▸ **How to complete this task**:
The answer should consist of the full listing below, repeated exactly and free of pictures.
******
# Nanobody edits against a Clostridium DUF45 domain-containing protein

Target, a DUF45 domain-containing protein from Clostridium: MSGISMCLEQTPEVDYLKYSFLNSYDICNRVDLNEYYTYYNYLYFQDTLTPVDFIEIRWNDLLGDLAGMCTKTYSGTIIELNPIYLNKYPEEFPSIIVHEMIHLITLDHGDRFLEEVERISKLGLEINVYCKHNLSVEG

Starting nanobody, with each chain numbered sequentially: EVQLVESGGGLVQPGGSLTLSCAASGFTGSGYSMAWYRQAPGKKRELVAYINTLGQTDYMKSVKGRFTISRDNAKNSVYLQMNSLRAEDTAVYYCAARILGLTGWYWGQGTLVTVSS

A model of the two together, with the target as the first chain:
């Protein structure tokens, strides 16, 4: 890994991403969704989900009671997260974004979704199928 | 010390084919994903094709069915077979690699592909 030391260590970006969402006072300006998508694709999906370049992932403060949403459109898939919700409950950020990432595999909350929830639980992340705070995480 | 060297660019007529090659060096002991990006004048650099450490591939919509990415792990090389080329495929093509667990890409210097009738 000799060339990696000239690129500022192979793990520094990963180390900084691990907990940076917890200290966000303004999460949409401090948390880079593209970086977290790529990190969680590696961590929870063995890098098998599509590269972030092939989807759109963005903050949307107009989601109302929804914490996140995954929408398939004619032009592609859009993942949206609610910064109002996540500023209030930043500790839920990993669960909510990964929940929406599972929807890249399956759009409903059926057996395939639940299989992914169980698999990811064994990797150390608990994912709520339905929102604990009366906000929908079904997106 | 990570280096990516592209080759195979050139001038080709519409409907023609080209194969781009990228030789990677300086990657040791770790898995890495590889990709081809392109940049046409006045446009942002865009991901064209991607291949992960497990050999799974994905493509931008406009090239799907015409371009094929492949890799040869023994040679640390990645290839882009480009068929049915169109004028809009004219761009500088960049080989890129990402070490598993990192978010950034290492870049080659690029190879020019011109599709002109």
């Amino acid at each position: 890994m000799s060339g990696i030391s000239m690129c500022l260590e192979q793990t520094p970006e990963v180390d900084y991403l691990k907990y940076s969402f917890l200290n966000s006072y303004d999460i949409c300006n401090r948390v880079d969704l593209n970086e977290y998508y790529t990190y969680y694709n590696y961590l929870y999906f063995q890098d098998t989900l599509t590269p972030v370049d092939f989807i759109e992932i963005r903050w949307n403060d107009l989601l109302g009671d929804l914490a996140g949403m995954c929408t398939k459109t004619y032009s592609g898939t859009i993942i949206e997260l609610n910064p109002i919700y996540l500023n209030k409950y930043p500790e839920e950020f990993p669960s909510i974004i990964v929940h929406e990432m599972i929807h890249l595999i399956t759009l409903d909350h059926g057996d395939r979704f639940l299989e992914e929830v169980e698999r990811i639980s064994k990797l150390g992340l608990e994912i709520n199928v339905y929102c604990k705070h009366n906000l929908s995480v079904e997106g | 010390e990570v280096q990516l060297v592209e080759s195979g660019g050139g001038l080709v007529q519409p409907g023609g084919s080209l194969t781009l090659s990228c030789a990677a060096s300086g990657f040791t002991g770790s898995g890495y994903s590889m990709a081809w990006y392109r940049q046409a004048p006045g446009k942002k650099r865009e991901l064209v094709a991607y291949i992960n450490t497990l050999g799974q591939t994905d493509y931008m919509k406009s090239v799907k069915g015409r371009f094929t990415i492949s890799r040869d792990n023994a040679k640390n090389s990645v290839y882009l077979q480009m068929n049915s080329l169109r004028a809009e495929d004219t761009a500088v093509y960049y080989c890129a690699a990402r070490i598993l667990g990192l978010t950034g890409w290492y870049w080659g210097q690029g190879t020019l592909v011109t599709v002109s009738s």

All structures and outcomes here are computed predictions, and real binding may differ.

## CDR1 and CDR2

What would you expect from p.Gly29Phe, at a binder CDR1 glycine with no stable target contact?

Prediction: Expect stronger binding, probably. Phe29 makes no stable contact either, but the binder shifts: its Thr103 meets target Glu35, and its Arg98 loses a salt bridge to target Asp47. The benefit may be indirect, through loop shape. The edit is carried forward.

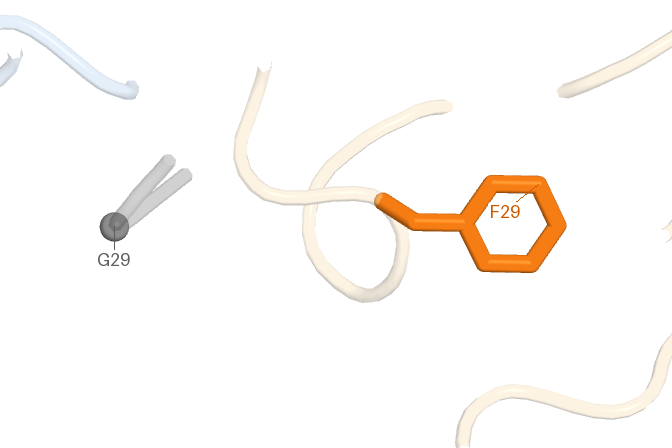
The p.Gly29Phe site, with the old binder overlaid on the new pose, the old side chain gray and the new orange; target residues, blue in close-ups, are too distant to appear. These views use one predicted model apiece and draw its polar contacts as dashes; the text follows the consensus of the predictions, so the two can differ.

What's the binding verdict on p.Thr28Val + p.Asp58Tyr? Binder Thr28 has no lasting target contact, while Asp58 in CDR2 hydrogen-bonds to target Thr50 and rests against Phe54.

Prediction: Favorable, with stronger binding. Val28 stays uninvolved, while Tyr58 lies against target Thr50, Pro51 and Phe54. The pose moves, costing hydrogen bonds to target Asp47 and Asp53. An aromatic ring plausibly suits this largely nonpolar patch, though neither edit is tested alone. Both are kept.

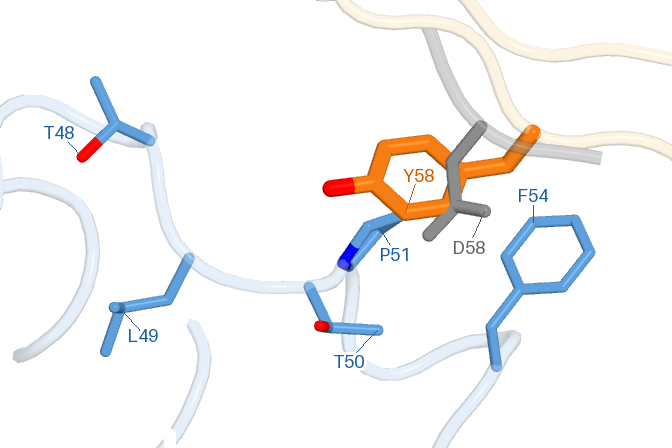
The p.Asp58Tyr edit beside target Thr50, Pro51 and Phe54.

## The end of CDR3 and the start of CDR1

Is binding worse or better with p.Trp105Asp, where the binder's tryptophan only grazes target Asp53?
******
▸ **Result of this exercise**:
# Nanobody edits against a Clostridium DUF45 domain-containing protein

Target, a DUF45 domain-containing protein from Clostridium: MSGISMCLEQTPEVDYLKYSFLNSYDICNRVDLNEYYTYYNYLYFQDTLTPVDFIEIRWNDLLGDLAGMCTKTYSGTIIELNPIYLNKYPEEFPSIIVHEMIHLITLDHGDRFLEEVERISKLGLEINVYCKHNLSVEG

Starting nanobody, with each chain numbered sequentially: EVQLVESGGGLVQPGGSLTLSCAASGFTGSGYSMAWYRQAPGKKRELVAYINTLGQTDYMKSVKGRFTISRDNAKNSVYLQMNSLRAEDTAVYYCAARILGLTGWYWGQGTLVTVSS

A model of the two together, with the target as the first chain:
């Protein structure tokens, strides 16, 4: 890994991403969704989900009671997260974004979704199928 | 010390084919994903094709069915077979690699592909 030391260590970006969402006072300006998508694709999906370049992932403060949403459109898939919700409950950020990432595999909350929830639980992340705070995480 | 060297660019007529090659060096002991990006004048650099450490591939919509990415792990090389080329495929093509667990890409210097009738 000799060339990696000239690129500022192979793990520094990963180390900084691990907990940076917890200290966000303004999460949409401090948390880079593209970086977290790529990190969680590696961590929870063995890098098998599509590269972030092939989807759109963005903050949307107009989601109302929804914490996140995954929408398939004619032009592609859009993942949206609610910064109002996540500023209030930043500790839920990993669960909510990964929940929406599972929807890249399956759009409903059926057996395939639940299989992914169980698999990811064994990797150390608990994912709520339905929102604990009366906000929908079904997106 | 990570280096990516592209080759195979050139001038080709519409409907023609080209194969781009990228030789990677300086990657040791770790898995890495590889990709081809392109940049046409006045446009942002865009991901064209991607291949992960497990050999799974994905493509931008406009090239799907015409371009094929492949890799040869023994040679640390990645290839882009480009068929049915169109004028809009004219761009500088960049080989890129990402070490598993990192978010950034290492870049080659690029190879020019011109599709002109």
């Amino acid at each position: 890994m000799s060339g990696i030391s000239m690129c500022l260590e192979q793990t520094p970006e990963v180390d900084y991403l691990k907990y940076s969402f917890l200290n966000s006072y303004d999460i949409c300006n401090r948390v880079d969704l593209n970086e977290y998508y790529t990190y969680y694709n590696y961590l929870y999906f063995q890098d098998t989900l599509t590269p972030v370049d092939f989807i759109e992932i963005r903050w949307n403060d107009l989601l109302g009671d929804l914490a996140g949403m995954c929408t398939k459109t004619y032009s592609g898939t859009i993942i949206e997260l609610n910064p109002i919700y996540l500023n209030k409950y930043p500790e839920e950020f990993p669960s909510i974004i990964v929940h929406e990432m599972i929807h890249l595999i399956t759009l409903d909350h059926g057996d395939r979704f639940l299989e992914e929830v169980e698999r990811i639980s064994k990797l150390g992340l608990e994912i709520n199928v339905y929102c604990k705070h009366n906000l929908s995480v079904e997106g | 010390e990570v280096q990516l060297v592209e080759s195979g660019g050139g001038l080709v007529q519409p409907g023609g084919s080209l194969t781009l090659s990228c030789a990677a060096s300086g990657f040791t002991g770790s898995g890495y994903s590889m990709a081809w990006y392109r940049q046409a004048p006045g446009k942002k650099r865009e991901l064209v094709a991607y291949i992960n450490t497990l050999g799974q591939t994905d493509y931008m919509k406009s090239v799907k069915g015409r371009f094929t990415i492949s890799r040869d792990n023994a040679k640390n090389s990645v290839y882009l077979q480009m068929n049915s080329l169109r004028a809009e495929d004219t761009a500088v093509y960049y080989c890129a690699a990402r070490i598993l667990g990192l978010t950034g890409w290492y870049w080659g210097q690029g190879t020019l592909v011109t599709v002109s009738s």

All structures and outcomes here are computed predictions, and real binding may differ.

## CDR1 and CDR2

What would you expect from p.Gly29Phe, at a binder CDR1 glycine with no stable target contact?

Prediction: Expect stronger binding, probably. Phe29 makes no stable contact either, but the binder shifts: its Thr103 meets target Glu35, and its Arg98 loses a salt bridge to target Asp47. The benefit may be indirect, through loop shape. The edit is carried forward.

The p.Gly29Phe site, with the old binder overlaid on the new pose, the old side chain gray and the new orange; target residues, blue in close-ups, are too distant to appear. These views use one predicted model apiece and draw its polar contacts as dashes; the text follows the consensus of the predictions, so the two can differ.

What's the binding verdict on p.Thr28Val + p.Asp58Tyr? Binder Thr28 has no lasting target contact, while Asp58 in CDR2 hydrogen-bonds to target Thr50 and rests against Phe54.

Prediction: Favorable, with stronger binding. Val28 stays uninvolved, while Tyr58 lies against target Thr50, Pro51 and Phe54. The pose moves, costing hydrogen bonds to target Asp47 and Asp53. An aromatic ring plausibly suits this largely nonpolar patch, though neither edit is tested alone. Both are kept.

The p.Asp58Tyr edit beside target Thr50, Pro51 and Phe54.

## The end of CDR3 and the start of CDR1

Is binding worse or better with p.Trp105Asp, where the binder's tryptophan only grazes target Asp53?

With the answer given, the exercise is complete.